Search the entries below for "touches", and copy each line where it appears.

Data entries
○ ○ ○ ○ ○ ○ ○

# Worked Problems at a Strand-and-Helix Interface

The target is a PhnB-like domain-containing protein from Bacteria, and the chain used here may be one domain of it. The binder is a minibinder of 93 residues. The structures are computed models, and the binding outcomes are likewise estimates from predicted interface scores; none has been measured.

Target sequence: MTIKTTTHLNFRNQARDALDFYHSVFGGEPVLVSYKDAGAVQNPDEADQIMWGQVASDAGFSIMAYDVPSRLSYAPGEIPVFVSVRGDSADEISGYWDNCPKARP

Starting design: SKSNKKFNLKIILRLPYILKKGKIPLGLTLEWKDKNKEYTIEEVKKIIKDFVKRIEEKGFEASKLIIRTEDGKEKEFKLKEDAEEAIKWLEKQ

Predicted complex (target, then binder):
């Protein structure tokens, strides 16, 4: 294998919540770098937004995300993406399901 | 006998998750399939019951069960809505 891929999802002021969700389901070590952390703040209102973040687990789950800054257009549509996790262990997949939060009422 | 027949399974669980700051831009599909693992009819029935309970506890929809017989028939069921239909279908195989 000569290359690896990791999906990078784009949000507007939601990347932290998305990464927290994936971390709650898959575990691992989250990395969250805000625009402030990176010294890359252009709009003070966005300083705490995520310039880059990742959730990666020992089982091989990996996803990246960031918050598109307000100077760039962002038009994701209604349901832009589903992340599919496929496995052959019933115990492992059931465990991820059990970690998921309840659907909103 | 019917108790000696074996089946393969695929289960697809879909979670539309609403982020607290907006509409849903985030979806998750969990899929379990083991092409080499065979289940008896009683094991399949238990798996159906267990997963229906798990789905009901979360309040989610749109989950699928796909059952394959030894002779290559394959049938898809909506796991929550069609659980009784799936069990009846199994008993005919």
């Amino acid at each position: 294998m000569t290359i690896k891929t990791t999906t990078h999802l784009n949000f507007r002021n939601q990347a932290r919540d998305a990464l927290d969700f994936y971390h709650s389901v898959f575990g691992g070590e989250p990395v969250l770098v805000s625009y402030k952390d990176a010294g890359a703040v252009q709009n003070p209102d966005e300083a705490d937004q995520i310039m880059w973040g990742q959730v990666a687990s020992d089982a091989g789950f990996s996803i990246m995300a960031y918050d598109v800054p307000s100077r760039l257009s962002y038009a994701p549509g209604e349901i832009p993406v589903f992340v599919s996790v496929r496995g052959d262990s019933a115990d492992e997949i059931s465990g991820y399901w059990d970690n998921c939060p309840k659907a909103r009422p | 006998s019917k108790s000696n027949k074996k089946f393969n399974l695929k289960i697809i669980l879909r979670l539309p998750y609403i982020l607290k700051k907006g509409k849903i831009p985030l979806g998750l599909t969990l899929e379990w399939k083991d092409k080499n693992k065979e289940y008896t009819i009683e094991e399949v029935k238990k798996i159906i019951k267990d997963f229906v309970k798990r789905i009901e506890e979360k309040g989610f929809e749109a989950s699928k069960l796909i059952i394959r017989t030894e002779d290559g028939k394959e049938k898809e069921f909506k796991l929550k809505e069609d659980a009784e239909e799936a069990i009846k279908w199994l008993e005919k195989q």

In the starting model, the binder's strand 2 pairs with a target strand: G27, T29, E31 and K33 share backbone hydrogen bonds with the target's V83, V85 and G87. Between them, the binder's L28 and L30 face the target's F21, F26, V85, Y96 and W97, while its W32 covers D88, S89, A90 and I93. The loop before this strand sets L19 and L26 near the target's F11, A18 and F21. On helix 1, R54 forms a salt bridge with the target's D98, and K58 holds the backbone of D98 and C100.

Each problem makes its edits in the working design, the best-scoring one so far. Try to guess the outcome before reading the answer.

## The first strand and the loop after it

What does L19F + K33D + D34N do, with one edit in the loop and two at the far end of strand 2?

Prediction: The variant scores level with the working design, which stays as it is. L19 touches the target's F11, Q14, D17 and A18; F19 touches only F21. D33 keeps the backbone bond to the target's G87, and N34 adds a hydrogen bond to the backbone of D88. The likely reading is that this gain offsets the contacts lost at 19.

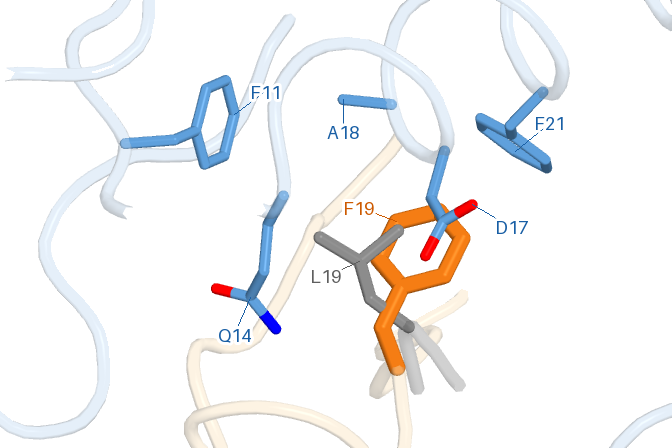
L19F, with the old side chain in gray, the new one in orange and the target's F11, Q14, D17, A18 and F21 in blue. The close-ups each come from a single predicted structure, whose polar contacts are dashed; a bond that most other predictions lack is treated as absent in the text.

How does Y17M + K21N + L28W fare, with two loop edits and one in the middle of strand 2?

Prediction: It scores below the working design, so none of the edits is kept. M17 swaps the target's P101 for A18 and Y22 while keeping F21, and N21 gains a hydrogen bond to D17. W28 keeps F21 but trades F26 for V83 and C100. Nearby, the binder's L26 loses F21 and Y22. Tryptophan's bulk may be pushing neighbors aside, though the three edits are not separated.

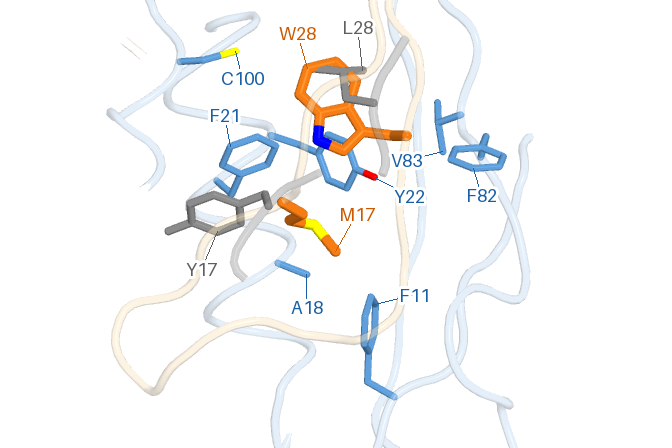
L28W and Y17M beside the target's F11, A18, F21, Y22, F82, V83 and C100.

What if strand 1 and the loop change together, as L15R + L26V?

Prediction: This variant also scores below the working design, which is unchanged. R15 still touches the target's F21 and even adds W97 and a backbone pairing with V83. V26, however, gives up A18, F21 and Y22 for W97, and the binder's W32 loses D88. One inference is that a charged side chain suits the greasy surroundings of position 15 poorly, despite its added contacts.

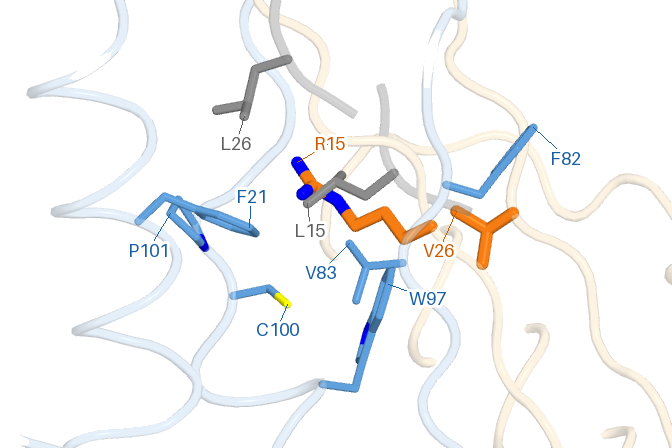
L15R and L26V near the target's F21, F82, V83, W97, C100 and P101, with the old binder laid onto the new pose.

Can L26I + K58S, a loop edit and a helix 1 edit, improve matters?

○ ○ ○ ○ ○ ○ ○

Task result:
Prediction: The variant scores level with the working design, which stays as it is. L19 touches the target's F11, Q14, D17 and A18; F19 touches only F21. D33 keeps the backbone bond to the target's G87, and N34 adds a hydrogen bond to the backbone of D88. The likely reading is that this gain offsets the contacts lost at 19.
Prediction: This variant also scores below the working design, which is unchanged. R15 still touches the target's F21 and even adds W97 and a backbone pairing with V83. V26, however, gives up A18, F21 and Y22 for W97, and the binder's W32 loses D88. One inference is that a charged side chain suits the greasy surroundings of position 15 poorly, despite its added contacts.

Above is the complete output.